So, I am making the switch to using Arch full time instead of Windows.
Here is the rundown:
I have windows installed on one NVME and installed Arch on another NVME. After installing Arch on the one drive, and rebooting Arch hung at loading initial ramdisk. It never completed, I force shutdown my PC.
I went back into bios, and there wasn’t an entry for my Arch drive whatsoever.
In fact, before this happened I had all bootable drives go missing from within my bios.
So, after the reboot, I left the boot options default, and it did in fact boot to windows.

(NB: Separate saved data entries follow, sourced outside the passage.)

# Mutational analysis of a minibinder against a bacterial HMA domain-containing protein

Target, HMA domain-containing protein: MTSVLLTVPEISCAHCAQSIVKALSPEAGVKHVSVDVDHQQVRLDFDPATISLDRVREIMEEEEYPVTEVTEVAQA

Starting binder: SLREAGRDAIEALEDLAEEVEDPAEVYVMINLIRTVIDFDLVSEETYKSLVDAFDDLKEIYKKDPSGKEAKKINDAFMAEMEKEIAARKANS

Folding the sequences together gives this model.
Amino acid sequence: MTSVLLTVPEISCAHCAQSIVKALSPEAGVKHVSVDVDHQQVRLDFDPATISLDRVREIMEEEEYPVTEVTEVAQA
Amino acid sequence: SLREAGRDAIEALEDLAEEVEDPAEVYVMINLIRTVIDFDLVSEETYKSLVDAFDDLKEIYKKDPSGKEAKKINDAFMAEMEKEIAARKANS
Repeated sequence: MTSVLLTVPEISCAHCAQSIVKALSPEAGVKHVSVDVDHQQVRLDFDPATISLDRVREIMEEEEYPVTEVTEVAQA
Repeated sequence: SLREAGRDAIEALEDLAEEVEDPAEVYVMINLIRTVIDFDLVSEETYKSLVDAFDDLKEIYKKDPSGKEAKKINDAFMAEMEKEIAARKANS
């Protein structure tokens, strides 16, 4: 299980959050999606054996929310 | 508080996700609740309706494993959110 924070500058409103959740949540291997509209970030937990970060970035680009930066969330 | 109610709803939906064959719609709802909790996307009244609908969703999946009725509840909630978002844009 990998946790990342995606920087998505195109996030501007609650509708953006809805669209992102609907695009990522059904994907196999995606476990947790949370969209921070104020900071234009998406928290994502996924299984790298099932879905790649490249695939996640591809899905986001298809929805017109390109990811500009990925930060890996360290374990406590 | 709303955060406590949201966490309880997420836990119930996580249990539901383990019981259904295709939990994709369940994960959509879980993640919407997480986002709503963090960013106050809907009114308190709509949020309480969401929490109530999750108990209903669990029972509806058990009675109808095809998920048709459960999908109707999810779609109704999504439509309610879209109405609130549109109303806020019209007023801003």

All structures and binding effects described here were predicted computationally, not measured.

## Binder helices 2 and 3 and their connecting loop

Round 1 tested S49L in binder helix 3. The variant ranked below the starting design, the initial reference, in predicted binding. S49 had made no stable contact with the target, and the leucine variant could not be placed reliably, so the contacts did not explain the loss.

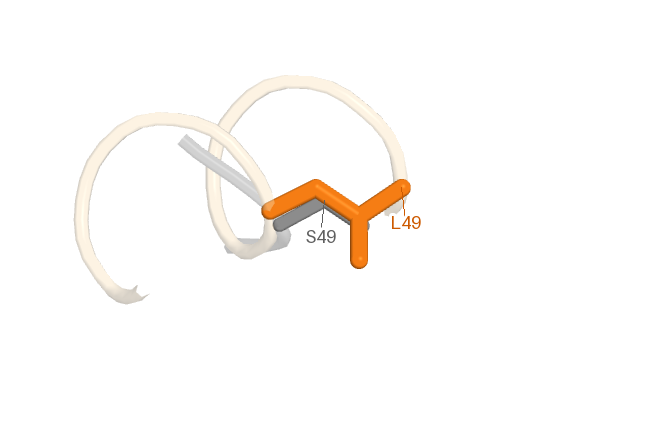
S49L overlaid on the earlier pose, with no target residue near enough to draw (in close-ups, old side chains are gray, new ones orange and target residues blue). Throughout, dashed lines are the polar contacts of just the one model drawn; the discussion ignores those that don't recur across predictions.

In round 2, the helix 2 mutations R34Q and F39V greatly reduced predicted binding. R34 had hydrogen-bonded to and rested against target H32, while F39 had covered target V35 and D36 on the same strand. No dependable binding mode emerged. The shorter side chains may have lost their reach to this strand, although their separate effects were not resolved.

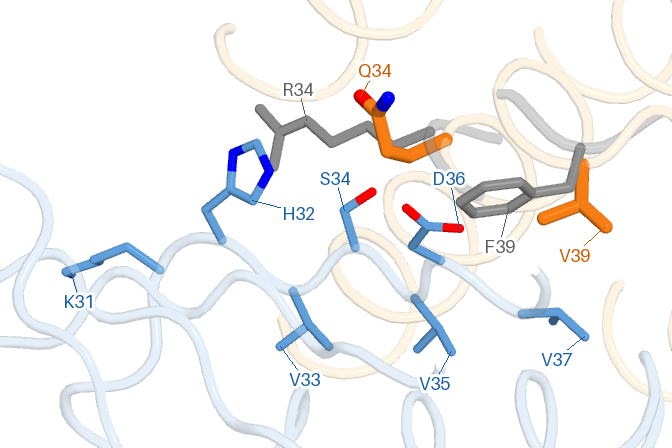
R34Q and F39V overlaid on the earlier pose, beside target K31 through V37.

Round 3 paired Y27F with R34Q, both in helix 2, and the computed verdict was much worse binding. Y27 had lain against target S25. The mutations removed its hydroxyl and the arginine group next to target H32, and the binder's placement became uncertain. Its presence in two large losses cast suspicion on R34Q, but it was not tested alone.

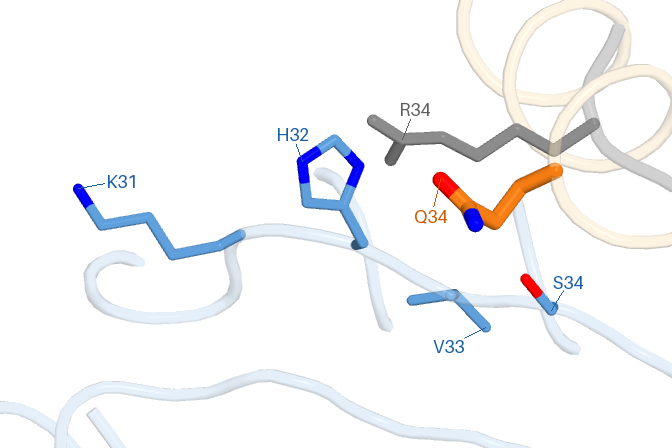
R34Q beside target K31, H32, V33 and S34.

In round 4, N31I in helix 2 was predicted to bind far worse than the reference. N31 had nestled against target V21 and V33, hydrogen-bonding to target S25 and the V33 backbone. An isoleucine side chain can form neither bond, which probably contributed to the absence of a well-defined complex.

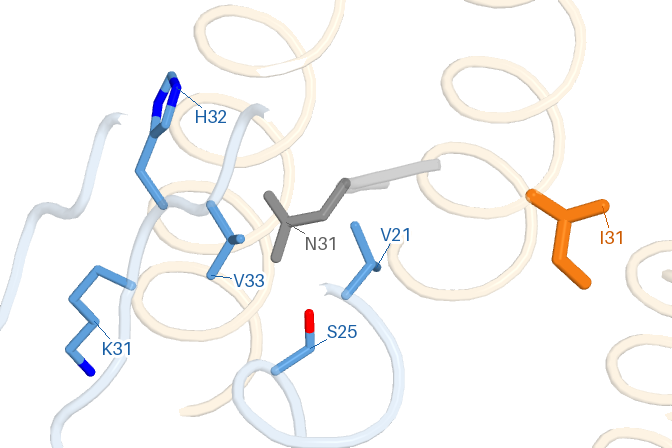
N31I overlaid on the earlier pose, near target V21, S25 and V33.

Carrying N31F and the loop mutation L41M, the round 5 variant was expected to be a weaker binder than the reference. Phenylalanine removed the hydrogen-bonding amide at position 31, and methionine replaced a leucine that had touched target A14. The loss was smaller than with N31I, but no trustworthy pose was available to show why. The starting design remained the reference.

Other potentially important details:
I used archinstall rather than walking through manually.
UEFI
Secureboot off
GRUB bootloader
Unified Kernel Images on
Luks encrypted BTRFS partitions
Audio Pipewire
Kernels: Linux and Linux-Zen
Network Manager
Hardware:
CPU: i7-12700KF
Motherboard: TUF GAMING Z690-PLUS WIFI D4
GPU: EVGA GeForce RTX 3090 FTW3
RAM: Corsair VENGEANCE® RGB PRO 16GB (x4)
PSU: EVGA SuperNOVA 1000 GT 1000W
Drives: 1tb WD Black SN750 (Drive intended for Arch to be installed on)
1tb Samsung 980 Pro (Drive windows is installed on)
2tb Samsung 980 Pro (separate data drive)
Should I remove my windows drive while installing Arch on another drive?
Rather, what would be the best approach to this?
Could anyone provide any help regarding this?
Edit: More details
it’s an instruction set only available in early 12th gen intel chips, so you can usually go into the bios and find settings to turn it off.
It’s because Linus really didn’t like it.
What benefit would disabling it have for someone such as myself?